_PROBLEM DESCRIPTION_
Once the line containing "The starting minibinder" has been written out, stop; until then, restate each line of the entries below word for word from the first.

_EXERCISE DATA_
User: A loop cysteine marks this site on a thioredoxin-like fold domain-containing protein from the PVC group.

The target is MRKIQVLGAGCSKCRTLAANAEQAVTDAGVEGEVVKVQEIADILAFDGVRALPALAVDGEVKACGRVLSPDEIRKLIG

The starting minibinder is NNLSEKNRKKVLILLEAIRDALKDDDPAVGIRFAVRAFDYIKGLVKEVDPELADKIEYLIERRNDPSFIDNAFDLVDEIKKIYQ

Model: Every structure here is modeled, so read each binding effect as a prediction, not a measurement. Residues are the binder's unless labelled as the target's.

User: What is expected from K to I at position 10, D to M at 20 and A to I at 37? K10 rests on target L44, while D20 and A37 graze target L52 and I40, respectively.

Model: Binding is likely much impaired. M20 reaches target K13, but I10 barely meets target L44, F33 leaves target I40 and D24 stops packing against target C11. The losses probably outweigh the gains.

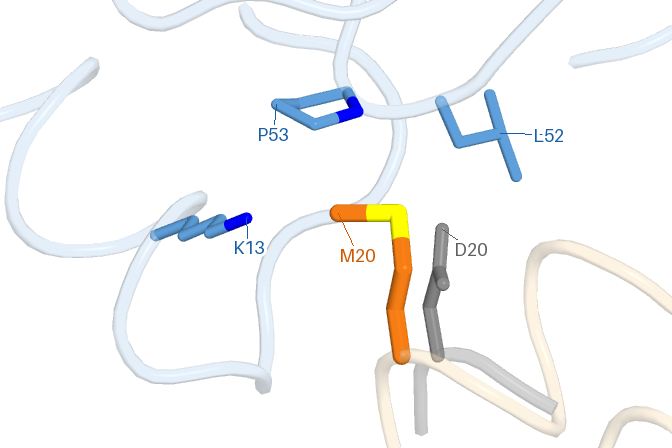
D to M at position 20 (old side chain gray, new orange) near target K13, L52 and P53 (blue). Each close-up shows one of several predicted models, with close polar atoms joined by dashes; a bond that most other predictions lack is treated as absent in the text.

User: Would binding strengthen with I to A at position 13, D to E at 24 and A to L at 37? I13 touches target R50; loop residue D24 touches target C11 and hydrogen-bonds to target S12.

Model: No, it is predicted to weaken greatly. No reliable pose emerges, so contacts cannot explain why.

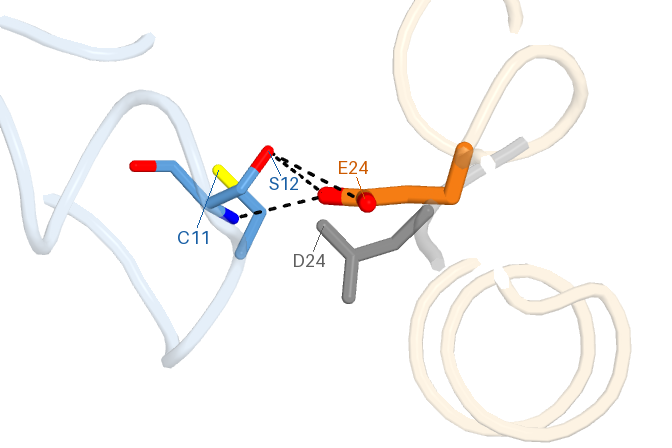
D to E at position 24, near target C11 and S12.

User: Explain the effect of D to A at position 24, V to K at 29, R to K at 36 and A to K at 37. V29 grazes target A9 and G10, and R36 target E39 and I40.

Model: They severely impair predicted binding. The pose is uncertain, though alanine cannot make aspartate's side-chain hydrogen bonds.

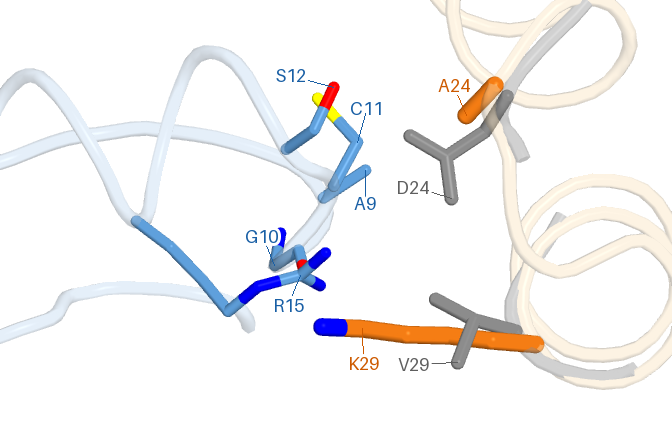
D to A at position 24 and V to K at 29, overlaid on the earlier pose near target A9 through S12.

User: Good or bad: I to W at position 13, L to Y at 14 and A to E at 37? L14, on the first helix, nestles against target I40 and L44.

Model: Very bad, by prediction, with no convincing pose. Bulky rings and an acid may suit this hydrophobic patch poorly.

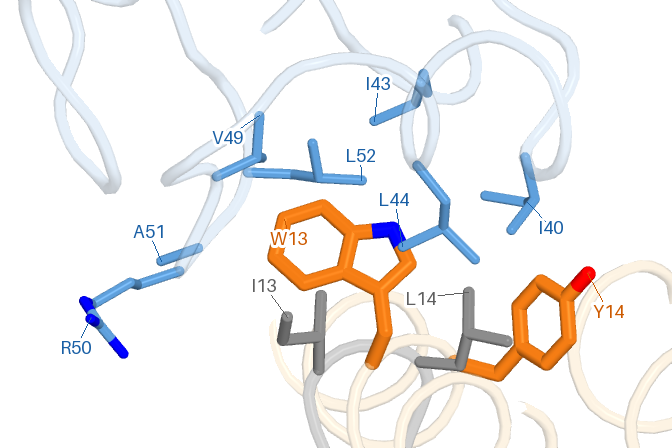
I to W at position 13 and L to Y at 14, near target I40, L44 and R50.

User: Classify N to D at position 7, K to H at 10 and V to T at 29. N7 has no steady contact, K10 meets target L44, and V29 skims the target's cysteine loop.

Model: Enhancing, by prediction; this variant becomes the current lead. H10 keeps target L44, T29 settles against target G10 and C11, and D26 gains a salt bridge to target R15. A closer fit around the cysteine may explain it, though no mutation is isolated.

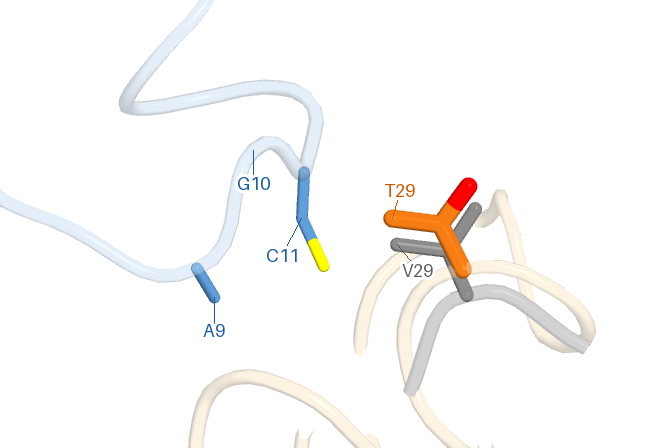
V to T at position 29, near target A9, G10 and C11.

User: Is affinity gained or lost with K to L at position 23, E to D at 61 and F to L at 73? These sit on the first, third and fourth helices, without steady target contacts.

_TASK SOLUTION_
User: A loop cysteine marks this site on a thioredoxin-like fold domain-containing protein from the PVC group.

The target is MRKIQVLGAGCSKCRTLAANAEQAVTDAGVEGEVVKVQEIADILAFDGVRALPALAVDGEVKACGRVLSPDEIRKLIG

The starting minibinder is NNLSEKNRKKVLILLEAIRDALKDDDPAVGIRFAVRAFDYIKGLVKEVDPELADKIEYLIERRNDPSFIDNAFDLVDEIKKIYQ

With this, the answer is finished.